**RECORDS SHOWN**
= Beginning of Section =
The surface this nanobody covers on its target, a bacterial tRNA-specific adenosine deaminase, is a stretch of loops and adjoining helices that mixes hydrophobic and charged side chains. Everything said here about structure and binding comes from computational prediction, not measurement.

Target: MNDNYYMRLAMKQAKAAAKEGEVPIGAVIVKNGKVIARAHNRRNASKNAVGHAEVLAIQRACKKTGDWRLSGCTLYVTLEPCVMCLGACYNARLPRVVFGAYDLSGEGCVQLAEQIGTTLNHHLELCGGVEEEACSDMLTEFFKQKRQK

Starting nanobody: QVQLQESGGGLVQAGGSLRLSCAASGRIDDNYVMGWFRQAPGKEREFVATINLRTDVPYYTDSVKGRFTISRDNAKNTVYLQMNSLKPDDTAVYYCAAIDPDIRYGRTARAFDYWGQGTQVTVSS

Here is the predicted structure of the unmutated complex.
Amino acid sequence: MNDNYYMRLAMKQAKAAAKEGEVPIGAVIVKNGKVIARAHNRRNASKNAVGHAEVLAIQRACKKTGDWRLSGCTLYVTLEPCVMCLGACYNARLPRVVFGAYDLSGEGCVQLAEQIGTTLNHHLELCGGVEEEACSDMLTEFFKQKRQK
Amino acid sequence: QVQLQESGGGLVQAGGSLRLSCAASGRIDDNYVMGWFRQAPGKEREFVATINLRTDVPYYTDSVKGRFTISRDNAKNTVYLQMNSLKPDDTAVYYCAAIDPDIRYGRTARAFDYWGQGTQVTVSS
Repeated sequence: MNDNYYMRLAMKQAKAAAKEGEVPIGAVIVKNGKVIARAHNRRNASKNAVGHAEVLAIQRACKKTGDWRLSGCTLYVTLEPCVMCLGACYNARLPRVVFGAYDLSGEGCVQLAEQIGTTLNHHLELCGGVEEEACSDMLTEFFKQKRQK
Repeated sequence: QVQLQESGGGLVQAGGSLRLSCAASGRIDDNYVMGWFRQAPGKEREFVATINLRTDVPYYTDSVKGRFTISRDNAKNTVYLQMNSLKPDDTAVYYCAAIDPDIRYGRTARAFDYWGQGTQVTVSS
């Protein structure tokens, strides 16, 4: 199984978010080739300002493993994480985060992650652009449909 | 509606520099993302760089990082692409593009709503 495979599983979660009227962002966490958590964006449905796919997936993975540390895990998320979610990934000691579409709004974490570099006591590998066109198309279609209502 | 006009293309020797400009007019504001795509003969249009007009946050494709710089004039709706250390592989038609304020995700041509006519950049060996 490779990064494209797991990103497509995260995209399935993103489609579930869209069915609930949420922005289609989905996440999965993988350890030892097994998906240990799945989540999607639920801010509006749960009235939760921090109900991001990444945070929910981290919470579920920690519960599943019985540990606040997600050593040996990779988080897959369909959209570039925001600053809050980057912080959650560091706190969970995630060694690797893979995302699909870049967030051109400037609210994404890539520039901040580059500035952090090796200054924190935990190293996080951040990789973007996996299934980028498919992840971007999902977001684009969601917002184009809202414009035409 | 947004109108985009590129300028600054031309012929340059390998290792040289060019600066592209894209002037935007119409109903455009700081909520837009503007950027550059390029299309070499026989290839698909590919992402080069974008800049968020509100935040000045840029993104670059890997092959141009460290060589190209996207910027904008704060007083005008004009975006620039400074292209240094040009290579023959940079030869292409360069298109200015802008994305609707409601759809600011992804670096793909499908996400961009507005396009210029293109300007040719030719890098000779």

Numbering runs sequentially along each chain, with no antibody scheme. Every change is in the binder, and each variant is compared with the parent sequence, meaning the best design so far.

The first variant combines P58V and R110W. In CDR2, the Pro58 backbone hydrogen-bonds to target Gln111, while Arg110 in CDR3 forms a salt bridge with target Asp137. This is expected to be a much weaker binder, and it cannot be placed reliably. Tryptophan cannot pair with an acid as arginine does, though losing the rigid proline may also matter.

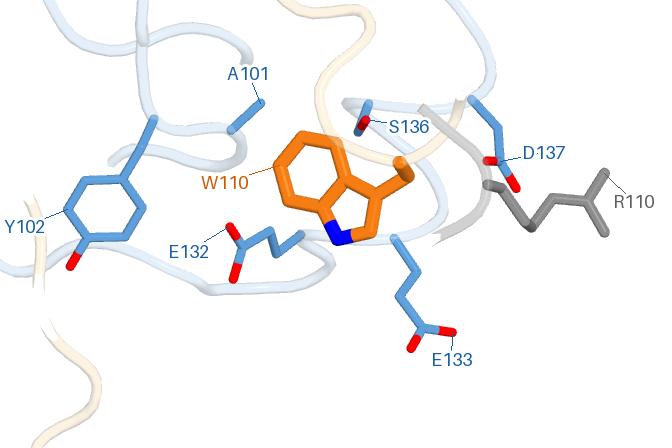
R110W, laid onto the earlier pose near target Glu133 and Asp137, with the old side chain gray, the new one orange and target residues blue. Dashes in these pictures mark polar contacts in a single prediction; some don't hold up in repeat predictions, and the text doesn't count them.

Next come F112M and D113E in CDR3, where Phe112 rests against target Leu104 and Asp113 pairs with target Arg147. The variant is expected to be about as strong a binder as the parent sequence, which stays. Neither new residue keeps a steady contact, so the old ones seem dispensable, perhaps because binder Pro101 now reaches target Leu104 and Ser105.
= End of Section =
= Beginning of Section =
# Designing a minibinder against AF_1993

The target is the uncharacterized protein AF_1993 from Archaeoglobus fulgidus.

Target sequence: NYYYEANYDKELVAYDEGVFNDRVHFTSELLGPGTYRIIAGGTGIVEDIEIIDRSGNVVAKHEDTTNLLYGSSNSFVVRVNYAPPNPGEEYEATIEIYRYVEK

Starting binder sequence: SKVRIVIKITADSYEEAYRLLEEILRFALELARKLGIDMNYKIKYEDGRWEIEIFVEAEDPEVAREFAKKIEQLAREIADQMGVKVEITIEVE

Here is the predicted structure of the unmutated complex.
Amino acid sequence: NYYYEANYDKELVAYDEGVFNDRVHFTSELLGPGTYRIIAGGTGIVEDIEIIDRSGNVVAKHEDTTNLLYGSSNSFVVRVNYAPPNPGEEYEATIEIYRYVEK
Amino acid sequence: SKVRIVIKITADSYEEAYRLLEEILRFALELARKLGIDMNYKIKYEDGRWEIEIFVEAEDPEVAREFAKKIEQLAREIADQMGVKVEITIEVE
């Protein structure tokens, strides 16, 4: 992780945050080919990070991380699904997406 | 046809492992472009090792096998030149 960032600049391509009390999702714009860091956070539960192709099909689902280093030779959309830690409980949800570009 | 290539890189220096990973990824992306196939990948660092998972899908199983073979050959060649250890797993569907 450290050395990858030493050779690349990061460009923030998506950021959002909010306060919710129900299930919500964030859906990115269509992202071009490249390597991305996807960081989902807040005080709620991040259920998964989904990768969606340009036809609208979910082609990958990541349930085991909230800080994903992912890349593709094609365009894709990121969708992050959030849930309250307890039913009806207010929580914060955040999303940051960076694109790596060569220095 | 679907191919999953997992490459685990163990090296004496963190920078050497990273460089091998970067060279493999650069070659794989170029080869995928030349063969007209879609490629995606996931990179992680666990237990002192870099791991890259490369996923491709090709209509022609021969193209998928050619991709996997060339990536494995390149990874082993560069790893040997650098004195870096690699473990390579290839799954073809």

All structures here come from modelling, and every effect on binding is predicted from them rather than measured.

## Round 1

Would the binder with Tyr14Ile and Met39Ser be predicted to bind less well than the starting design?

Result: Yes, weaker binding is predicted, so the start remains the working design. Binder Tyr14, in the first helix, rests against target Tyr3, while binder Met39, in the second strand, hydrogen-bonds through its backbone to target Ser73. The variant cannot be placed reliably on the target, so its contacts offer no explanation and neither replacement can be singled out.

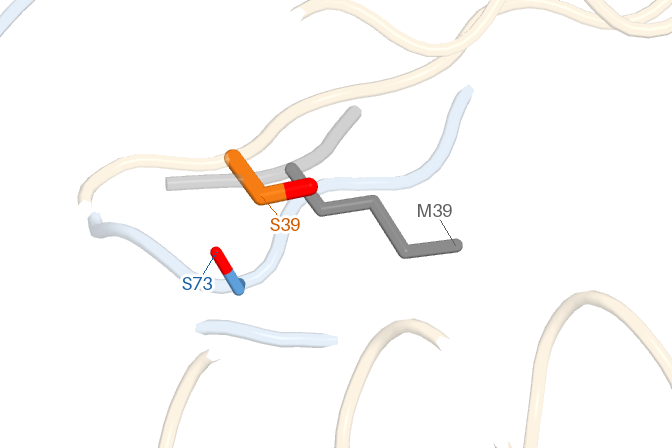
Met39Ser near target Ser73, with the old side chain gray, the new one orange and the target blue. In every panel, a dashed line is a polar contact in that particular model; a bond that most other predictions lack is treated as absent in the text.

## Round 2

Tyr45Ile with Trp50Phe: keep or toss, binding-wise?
= End of Section =
**WHAT IS BEING ASKED**
Each line in the records above that contains the word "about" must be copied.

**ANSWER TO THIS TASK**
The surface this nanobody covers on its target, a bacterial tRNA-specific adenosine deaminase, is a stretch of loops and adjoining helices that mixes hydrophobic and charged side chains. Everything said here about structure and binding comes from computational prediction, not measurement.
Next come F112M and D113E in CDR3, where Phe112 rests against target Leu104 and Asp113 pairs with target Arg147. The variant is expected to be about as strong a binder as the parent sequence, which stays. Neither new residue keeps a steady contact, so the old ones seem dispensable, perhaps because binder Pro101 now reaches target Leu104 and Ser105.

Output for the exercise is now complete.